Rating: 6/10 – when a man (Anderson) is caught after twelve years on the run from a murder trial, his public defender (Young) investigates the original crime, and learns enough to believe that the man is probably innocent; a minor noir, Hunt the Man Down has plenty of double dealings in a plot that doesn’t always make sense but is enjoyable enough on its own terms.

Some People (1962) / D: Clive Donner / 93m

Cast: Kenneth More, Ray Brooks, Anneke Wills, David Andrews, Angela Douglas, David Hemmings, Timothy Nightingale, Frankie Dymon

Some People

Rating: 7/10 – a group of teenagers aiming to start a band find an ally in a local choir master (More), but along the way have to contend with internal rivalries and the problems inherent in growing up; as much an historical record of the times – Bristol, England in the early Sixties – Some People features a slew of raw performances but is only occasionally as dramatic as the story requires, leaving the viewer to wonder what all the fuss is about.

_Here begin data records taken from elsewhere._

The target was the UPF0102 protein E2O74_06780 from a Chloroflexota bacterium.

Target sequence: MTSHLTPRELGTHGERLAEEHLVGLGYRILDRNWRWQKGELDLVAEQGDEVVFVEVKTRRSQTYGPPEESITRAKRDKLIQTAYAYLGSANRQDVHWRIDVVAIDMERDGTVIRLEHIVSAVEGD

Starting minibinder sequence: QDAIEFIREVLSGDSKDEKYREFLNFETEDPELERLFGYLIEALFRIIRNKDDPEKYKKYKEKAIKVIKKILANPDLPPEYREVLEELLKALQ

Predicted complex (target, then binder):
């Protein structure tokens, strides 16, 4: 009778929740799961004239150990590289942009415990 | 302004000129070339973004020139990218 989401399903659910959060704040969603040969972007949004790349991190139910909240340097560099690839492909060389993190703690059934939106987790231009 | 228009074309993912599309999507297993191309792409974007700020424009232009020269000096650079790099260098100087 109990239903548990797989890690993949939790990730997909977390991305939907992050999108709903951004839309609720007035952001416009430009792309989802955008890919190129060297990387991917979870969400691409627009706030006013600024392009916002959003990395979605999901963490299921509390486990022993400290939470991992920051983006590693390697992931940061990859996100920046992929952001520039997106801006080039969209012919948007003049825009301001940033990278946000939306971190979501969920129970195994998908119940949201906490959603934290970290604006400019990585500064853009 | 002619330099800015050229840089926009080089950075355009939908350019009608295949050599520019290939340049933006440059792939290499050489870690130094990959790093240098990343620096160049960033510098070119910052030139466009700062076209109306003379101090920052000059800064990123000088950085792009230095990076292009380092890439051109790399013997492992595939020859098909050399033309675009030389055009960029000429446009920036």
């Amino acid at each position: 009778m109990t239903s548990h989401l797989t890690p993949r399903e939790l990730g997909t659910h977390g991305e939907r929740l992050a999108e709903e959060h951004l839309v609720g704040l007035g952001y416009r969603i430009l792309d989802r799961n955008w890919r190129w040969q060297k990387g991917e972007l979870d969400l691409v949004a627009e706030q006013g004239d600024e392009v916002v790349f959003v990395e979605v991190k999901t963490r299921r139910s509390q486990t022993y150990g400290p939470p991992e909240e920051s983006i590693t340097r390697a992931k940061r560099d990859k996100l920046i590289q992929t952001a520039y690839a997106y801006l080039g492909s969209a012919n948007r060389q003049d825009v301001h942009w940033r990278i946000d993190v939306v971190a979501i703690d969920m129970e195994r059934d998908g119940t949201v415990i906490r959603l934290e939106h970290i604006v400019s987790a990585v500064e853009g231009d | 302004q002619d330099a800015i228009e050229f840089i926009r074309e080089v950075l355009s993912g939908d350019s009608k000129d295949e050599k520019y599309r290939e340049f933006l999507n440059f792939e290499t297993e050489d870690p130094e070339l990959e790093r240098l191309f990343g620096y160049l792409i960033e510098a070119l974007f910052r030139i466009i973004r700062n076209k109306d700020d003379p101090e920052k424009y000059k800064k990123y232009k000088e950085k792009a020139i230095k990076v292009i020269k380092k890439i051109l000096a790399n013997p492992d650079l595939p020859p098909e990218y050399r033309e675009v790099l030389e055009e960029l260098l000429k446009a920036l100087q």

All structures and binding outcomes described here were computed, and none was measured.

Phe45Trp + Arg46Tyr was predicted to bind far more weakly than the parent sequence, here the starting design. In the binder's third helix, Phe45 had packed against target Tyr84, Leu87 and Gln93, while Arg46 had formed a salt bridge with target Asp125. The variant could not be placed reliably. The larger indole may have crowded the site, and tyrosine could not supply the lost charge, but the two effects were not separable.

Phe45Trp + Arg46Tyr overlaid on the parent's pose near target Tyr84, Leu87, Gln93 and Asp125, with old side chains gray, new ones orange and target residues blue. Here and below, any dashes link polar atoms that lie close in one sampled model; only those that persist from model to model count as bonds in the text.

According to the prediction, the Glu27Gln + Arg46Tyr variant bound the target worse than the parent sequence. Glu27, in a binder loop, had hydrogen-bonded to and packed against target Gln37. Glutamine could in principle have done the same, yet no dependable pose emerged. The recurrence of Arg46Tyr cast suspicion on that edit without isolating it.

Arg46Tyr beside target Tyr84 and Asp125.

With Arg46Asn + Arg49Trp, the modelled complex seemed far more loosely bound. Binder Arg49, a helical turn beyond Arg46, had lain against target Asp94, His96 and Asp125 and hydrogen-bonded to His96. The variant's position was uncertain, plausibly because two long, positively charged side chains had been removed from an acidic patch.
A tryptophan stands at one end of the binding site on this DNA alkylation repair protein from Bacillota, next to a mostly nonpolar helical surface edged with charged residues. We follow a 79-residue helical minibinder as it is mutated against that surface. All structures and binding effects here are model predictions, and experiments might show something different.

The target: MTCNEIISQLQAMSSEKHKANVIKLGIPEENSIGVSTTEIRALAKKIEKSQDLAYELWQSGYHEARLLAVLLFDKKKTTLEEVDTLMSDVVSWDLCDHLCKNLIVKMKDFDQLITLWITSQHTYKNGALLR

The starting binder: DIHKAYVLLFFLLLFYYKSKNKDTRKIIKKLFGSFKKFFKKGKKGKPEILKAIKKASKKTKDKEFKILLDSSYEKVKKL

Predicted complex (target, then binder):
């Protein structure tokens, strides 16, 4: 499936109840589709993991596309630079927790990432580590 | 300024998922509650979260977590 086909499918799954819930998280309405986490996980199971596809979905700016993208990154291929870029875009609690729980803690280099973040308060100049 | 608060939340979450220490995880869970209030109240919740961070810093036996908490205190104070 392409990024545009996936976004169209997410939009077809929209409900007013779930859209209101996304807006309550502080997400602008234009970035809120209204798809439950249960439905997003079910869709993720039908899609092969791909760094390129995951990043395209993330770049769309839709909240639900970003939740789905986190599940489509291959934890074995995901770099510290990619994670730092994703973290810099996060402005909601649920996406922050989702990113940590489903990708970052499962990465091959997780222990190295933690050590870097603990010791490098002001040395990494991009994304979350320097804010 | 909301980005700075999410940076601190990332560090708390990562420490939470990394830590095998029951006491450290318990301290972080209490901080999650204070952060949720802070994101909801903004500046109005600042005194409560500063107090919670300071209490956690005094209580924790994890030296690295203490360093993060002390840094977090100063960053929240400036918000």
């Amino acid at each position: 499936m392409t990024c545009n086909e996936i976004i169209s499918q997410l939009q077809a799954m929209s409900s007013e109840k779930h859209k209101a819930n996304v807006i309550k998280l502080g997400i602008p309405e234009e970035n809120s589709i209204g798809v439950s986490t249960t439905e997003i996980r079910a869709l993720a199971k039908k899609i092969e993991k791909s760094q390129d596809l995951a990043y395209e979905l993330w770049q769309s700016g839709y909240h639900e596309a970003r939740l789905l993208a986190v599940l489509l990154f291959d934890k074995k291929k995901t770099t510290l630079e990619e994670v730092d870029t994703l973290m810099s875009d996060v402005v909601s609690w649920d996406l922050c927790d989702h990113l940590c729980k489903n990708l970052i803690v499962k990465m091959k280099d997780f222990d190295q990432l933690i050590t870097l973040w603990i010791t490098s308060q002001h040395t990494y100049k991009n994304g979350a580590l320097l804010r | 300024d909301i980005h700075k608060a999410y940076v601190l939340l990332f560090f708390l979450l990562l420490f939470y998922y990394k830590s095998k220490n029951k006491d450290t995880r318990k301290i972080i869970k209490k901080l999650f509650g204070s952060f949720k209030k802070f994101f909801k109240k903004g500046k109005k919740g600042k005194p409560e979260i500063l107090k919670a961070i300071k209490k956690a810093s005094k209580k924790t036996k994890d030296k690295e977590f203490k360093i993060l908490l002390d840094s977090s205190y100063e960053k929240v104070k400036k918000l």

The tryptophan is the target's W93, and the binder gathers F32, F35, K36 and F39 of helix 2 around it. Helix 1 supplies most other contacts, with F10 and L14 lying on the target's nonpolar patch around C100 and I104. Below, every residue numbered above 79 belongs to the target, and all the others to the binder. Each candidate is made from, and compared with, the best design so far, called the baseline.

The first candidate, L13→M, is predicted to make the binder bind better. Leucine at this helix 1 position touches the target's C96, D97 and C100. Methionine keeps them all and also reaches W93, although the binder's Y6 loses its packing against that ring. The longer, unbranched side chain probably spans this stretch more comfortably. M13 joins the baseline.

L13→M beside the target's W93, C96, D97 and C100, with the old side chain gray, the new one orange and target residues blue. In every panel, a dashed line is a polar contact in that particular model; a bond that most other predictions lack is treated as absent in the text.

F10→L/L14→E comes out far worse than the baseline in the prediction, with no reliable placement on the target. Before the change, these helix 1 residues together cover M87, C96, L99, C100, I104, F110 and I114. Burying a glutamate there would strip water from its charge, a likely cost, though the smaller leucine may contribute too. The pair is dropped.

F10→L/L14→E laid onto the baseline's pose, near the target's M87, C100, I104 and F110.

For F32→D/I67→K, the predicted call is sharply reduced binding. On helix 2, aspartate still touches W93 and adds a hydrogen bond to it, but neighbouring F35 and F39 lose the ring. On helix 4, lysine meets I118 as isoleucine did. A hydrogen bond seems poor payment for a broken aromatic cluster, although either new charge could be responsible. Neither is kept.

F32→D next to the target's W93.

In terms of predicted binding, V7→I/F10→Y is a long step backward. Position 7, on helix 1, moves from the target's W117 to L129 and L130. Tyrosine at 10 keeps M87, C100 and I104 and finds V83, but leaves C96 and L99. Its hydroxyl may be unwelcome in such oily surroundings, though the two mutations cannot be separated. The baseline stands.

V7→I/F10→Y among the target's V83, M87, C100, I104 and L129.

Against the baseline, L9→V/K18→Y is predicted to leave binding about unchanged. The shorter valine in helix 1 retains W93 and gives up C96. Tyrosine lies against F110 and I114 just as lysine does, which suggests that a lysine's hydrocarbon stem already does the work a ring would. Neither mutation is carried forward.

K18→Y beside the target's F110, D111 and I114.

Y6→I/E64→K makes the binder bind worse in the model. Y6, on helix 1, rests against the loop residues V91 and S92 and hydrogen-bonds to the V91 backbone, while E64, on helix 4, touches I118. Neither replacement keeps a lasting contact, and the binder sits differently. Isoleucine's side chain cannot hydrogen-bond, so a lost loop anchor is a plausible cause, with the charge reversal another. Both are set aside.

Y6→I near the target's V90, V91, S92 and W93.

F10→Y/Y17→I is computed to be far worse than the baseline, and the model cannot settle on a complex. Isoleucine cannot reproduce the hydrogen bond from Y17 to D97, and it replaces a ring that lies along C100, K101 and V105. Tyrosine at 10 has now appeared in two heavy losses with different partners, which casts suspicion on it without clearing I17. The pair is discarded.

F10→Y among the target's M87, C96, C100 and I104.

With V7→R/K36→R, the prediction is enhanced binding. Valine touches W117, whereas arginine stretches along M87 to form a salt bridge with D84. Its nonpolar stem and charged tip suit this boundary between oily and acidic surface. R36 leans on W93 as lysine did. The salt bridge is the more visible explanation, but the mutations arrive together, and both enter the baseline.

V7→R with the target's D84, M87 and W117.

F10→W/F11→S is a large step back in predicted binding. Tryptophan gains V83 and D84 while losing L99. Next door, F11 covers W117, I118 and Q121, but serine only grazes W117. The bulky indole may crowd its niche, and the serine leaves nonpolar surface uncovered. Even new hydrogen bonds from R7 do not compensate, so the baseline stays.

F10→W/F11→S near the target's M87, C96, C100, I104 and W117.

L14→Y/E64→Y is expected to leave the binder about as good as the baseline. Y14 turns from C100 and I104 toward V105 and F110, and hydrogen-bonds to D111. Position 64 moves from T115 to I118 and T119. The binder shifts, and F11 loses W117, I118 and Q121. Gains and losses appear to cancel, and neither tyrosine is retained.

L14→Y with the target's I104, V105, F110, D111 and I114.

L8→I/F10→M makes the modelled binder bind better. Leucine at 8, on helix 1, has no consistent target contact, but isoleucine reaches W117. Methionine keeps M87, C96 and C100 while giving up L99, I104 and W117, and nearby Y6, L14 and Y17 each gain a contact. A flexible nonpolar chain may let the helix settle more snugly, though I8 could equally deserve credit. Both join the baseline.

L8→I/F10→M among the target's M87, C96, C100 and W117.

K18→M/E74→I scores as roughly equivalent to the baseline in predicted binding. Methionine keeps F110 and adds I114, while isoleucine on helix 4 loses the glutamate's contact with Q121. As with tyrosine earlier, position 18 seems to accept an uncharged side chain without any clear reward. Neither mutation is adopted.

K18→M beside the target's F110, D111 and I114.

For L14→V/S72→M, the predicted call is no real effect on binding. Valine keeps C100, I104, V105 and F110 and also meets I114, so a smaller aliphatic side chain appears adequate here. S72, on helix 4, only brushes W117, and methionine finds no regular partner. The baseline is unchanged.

Search Party (2014) / D: Scot Armstrong / 93m

Cast: Adam Pally, T.J. Miller, Thomas Middleditch, Shannon Woodward, Alison Brie, J.B. Smoove, Octavio Gómez Berríos, Maurice Compte, Lance Reddick, Krysten Ritter, Jason Mantzoukas, Rosa Salazar, Jon Glaser

Search Party

Rating: 5/10 – when one of his best friends, Evan (Miller), ruins his wedding day, Nardo (Middleditch), follows his fianceé to Mexico in order to win her back, while Evan and his other best friend, Jason (Pally), end up heading across the border as well to help him out after he’s carjacked; a passable comedy that tries too hard one moment and then hits the comedic nail on the head the next, Search Party isn’t particularly memorable but if you’re in the mood for an easy watch, this will definitely do the trick.